Data entries:

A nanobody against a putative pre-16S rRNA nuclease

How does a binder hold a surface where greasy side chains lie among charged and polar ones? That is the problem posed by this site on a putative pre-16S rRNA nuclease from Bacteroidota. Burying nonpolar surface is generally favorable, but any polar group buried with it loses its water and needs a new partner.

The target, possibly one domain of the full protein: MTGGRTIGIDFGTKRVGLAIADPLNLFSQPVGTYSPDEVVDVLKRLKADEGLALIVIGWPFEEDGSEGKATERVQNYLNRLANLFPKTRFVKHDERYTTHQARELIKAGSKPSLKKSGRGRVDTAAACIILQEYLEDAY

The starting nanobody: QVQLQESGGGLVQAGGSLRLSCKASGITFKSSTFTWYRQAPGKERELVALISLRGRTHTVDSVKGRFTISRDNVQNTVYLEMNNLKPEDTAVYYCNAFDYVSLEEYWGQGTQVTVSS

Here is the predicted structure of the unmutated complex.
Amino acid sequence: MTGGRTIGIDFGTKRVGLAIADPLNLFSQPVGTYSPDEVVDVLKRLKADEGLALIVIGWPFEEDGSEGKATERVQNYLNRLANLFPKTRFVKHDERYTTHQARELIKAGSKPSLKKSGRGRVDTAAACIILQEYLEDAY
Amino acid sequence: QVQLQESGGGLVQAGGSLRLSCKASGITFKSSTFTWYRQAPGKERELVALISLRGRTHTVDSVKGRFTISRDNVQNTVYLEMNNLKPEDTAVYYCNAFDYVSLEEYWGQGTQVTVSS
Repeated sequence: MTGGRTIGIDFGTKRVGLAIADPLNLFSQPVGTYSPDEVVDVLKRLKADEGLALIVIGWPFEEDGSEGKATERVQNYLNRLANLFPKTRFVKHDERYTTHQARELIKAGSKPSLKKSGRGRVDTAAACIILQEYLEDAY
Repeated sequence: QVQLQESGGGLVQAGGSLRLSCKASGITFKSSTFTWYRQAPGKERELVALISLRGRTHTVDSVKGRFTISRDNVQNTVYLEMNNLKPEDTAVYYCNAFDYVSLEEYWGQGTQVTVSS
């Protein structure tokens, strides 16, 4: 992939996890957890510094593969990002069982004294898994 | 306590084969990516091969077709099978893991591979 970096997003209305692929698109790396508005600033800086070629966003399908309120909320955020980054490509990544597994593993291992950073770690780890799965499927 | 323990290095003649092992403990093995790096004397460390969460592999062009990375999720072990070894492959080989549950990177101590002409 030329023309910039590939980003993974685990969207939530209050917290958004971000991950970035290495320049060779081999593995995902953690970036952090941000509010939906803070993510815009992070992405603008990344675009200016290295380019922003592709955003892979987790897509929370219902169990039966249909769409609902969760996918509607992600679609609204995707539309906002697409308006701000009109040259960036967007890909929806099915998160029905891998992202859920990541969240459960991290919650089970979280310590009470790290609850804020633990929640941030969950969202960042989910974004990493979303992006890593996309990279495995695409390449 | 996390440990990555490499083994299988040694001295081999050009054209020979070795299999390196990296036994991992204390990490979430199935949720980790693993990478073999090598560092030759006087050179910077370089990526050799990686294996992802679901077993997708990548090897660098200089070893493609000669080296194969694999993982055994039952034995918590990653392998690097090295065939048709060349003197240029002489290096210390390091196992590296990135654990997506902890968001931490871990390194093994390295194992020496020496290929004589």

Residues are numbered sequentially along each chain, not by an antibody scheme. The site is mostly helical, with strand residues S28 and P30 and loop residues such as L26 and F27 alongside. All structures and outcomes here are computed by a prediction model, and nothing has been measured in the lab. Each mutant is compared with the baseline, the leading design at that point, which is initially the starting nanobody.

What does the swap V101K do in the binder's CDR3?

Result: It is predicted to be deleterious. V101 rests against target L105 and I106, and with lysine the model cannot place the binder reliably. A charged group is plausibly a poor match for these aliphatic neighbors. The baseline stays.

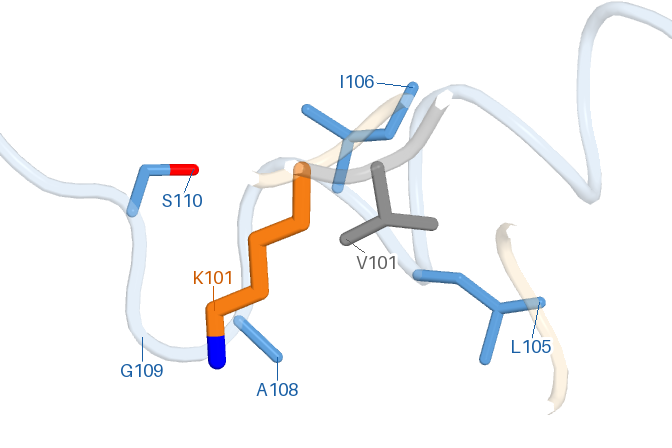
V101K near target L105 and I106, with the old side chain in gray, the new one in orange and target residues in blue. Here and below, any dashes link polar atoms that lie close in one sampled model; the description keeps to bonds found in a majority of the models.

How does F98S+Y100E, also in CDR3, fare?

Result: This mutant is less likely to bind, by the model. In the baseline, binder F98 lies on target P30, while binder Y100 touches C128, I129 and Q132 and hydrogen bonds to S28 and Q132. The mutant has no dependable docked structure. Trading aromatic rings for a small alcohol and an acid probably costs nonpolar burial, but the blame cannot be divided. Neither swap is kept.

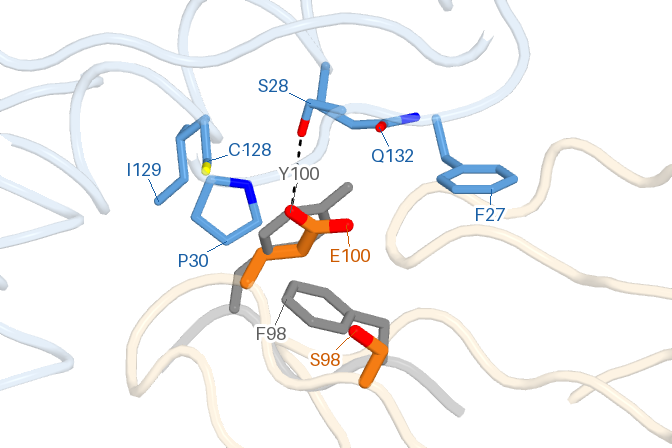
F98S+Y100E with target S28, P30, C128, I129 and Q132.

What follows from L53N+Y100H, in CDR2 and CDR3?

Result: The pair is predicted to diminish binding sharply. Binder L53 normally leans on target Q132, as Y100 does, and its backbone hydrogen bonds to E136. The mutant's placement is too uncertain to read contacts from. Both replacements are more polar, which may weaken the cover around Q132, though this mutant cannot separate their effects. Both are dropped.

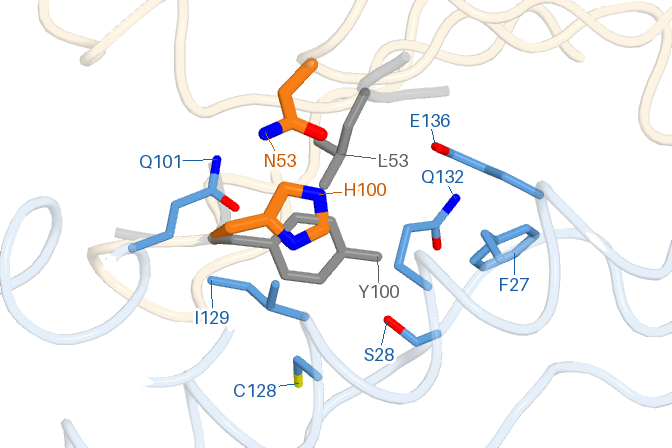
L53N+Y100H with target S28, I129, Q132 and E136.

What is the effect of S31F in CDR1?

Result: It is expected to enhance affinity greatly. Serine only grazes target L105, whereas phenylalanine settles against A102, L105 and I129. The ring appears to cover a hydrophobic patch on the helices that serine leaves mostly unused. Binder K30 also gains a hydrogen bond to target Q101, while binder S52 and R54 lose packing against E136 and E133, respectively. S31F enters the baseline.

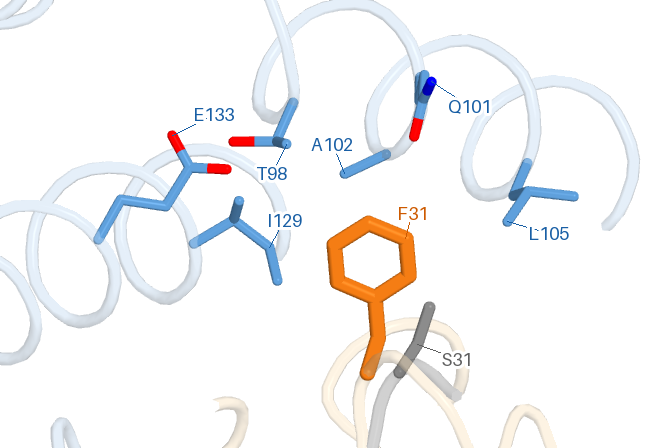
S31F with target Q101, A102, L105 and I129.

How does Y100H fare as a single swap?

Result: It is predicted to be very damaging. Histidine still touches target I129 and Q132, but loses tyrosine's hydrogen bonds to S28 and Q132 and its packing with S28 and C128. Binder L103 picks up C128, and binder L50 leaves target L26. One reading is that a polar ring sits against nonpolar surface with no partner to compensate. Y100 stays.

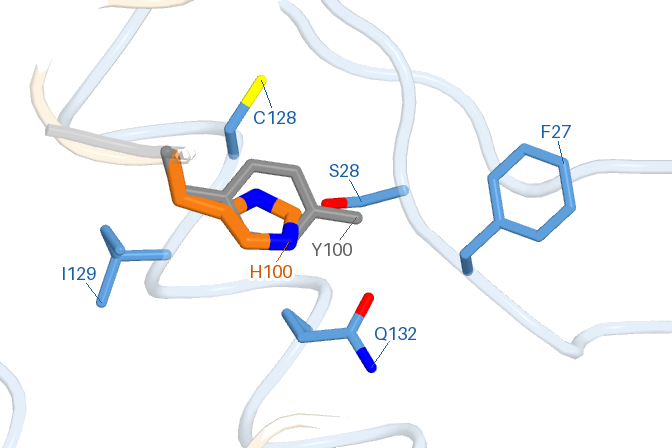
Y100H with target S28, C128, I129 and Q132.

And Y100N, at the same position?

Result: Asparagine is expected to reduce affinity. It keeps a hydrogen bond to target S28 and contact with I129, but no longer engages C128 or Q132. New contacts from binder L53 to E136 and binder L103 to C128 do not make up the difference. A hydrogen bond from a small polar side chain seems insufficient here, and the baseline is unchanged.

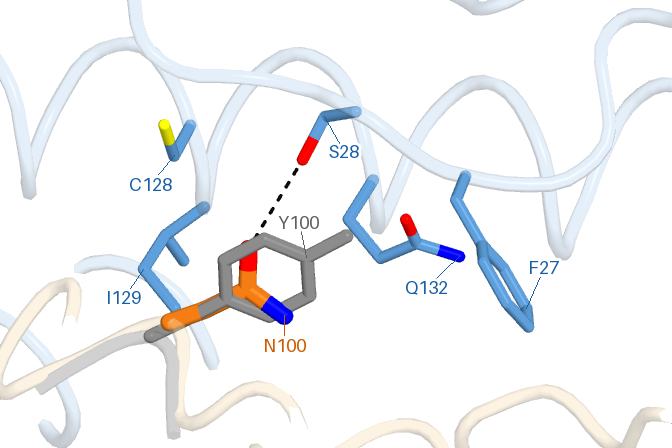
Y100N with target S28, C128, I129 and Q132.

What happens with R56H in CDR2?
--
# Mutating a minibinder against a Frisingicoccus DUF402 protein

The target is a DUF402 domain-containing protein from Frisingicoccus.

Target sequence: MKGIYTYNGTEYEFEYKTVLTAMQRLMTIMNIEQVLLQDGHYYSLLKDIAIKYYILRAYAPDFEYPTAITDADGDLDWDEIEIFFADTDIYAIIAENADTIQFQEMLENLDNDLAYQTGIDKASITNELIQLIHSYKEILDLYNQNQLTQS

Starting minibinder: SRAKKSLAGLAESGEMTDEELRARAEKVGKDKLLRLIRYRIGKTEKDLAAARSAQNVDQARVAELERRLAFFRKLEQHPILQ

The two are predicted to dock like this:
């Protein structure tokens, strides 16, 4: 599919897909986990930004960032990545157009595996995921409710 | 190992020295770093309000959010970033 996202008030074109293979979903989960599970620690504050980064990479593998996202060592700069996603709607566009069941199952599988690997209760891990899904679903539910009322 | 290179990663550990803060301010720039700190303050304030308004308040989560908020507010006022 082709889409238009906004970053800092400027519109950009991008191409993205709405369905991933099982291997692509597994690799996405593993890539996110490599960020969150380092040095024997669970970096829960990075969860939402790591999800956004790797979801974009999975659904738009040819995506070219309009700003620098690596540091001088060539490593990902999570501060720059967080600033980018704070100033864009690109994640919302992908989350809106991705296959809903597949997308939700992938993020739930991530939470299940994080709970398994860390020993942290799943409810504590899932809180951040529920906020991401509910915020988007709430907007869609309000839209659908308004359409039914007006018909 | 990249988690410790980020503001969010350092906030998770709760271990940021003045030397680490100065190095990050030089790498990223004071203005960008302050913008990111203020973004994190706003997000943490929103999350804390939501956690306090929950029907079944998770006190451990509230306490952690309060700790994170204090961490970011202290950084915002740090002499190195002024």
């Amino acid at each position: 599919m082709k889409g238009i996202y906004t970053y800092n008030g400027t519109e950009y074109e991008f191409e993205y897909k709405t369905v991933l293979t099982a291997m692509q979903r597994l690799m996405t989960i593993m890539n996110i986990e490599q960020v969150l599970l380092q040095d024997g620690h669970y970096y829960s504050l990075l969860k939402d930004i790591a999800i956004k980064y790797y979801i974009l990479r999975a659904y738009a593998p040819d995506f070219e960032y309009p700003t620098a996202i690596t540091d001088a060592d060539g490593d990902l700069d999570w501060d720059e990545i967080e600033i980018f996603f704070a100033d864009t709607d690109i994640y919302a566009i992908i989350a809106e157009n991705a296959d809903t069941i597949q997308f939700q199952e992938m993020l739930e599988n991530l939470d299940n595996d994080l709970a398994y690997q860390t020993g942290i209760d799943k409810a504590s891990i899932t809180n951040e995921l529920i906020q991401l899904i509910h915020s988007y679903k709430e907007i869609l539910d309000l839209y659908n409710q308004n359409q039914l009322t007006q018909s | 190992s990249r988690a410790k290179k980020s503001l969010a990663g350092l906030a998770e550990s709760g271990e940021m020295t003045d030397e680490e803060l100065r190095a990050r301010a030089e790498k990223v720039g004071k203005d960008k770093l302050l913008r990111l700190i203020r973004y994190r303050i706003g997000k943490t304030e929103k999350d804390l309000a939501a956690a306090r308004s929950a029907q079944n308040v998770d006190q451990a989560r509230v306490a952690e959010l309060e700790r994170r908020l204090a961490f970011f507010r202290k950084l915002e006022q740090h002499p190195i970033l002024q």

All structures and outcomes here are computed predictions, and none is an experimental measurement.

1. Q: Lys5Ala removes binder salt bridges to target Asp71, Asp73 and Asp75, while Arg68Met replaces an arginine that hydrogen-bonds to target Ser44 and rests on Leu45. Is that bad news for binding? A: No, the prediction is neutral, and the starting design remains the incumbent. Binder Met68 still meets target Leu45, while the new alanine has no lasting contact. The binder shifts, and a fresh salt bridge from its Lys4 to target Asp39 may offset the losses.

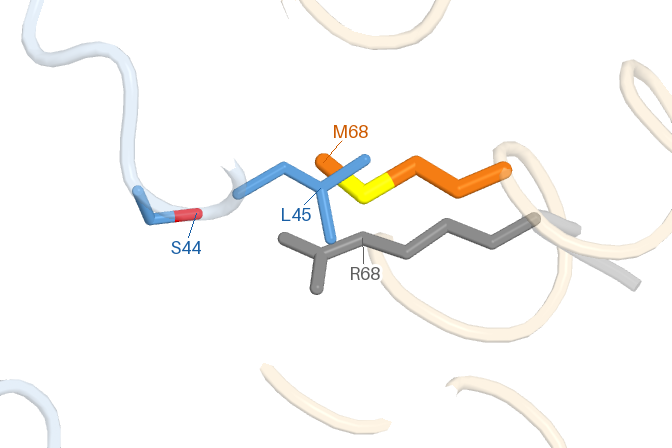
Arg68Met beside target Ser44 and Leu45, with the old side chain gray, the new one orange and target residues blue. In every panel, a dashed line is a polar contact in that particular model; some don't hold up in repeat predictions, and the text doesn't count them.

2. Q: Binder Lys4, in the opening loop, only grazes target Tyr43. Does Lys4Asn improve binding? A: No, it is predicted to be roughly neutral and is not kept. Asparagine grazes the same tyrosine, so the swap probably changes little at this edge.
...
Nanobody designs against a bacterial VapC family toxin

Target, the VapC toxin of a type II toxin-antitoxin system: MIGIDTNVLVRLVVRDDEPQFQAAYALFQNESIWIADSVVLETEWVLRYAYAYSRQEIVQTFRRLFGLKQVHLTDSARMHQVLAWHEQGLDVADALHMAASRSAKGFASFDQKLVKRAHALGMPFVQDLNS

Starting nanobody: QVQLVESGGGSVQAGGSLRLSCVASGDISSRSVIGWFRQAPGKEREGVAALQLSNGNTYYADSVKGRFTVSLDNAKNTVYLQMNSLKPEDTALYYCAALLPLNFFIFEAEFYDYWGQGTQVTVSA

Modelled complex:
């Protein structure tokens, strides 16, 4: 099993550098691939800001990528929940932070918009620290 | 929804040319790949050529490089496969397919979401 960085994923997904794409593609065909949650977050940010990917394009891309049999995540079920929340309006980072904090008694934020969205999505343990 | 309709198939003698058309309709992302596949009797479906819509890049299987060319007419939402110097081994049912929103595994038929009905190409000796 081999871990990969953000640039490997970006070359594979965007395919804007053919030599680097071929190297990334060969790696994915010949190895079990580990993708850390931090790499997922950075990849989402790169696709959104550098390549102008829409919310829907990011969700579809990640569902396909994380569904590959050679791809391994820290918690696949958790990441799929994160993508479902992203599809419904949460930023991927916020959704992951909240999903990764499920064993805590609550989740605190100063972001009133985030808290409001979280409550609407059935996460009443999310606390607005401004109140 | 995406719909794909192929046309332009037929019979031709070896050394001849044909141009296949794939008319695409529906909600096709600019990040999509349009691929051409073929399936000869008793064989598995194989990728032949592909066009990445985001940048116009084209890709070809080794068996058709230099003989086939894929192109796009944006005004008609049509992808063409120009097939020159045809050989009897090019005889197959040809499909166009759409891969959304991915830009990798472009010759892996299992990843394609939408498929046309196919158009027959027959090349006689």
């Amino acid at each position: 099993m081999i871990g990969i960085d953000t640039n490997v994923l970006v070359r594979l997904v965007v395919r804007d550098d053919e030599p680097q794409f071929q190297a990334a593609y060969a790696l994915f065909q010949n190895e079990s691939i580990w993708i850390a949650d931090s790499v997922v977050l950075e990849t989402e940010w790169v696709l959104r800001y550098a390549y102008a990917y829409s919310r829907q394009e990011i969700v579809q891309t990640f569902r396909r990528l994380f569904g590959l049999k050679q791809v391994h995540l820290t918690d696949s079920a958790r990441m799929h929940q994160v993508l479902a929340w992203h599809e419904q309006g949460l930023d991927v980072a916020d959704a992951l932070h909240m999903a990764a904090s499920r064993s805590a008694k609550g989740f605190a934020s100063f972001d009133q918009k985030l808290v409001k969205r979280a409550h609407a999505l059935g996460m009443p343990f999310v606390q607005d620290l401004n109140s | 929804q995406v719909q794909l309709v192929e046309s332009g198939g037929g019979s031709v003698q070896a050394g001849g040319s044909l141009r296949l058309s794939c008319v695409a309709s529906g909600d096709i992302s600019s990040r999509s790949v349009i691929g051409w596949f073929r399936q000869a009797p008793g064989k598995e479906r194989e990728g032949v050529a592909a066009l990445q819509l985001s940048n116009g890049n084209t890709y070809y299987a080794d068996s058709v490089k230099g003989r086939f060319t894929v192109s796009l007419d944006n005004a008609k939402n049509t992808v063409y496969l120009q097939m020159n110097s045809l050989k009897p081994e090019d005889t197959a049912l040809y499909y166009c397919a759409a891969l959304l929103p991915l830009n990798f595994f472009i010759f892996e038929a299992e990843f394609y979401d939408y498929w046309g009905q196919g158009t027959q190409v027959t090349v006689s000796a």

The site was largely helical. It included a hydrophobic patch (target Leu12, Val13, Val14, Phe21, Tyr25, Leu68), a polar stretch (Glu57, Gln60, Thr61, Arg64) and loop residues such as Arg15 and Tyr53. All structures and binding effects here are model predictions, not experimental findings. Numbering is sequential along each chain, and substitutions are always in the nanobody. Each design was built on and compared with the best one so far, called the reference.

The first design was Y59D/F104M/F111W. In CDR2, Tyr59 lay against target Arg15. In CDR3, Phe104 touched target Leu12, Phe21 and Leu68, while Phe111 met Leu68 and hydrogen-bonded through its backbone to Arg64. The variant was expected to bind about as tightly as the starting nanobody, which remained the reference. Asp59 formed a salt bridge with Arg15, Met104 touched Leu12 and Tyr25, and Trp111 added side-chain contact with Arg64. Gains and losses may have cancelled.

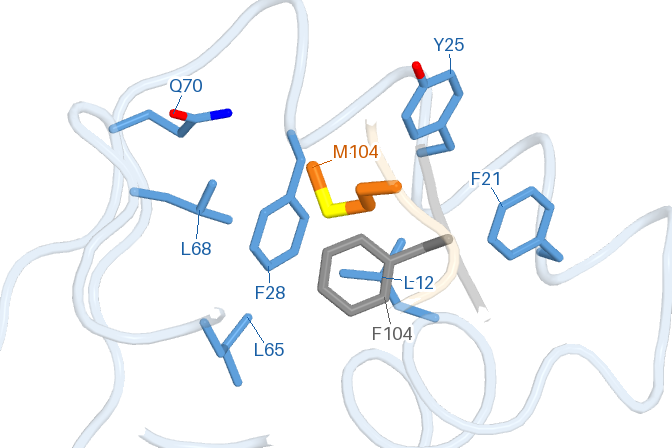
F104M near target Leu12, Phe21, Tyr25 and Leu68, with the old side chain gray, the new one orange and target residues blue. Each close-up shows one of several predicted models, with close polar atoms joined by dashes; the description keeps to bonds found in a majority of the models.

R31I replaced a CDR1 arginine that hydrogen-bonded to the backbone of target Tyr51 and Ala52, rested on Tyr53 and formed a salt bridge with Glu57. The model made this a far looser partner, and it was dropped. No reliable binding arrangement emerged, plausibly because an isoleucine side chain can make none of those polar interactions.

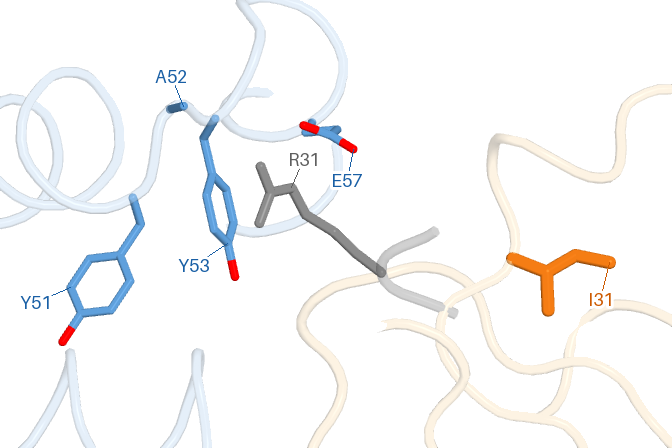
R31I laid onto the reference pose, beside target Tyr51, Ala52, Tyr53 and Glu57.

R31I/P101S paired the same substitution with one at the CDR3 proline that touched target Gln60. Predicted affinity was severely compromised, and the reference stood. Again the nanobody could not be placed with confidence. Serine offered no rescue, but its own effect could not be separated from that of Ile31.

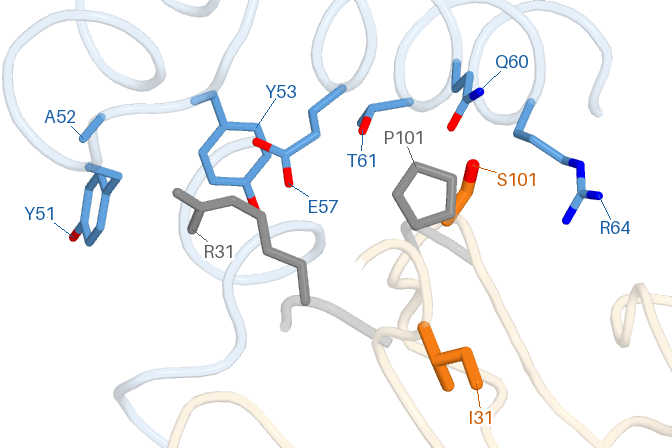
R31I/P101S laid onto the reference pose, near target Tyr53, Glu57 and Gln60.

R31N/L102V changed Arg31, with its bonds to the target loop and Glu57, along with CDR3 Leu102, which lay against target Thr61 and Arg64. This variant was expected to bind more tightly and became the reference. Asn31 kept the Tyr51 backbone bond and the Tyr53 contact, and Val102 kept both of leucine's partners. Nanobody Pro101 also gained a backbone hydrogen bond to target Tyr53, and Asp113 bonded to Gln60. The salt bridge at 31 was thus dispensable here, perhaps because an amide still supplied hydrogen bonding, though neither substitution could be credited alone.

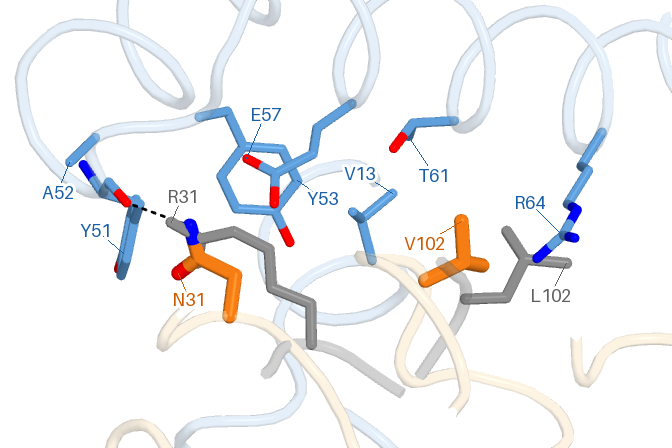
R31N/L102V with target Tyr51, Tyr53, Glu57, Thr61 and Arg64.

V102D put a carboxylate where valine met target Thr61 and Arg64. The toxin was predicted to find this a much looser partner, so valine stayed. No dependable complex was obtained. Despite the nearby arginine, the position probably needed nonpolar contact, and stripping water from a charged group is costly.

Work to be completed: If a line in the entries above includes "tightly", count it; report the total alone.

Output of the exercise: 2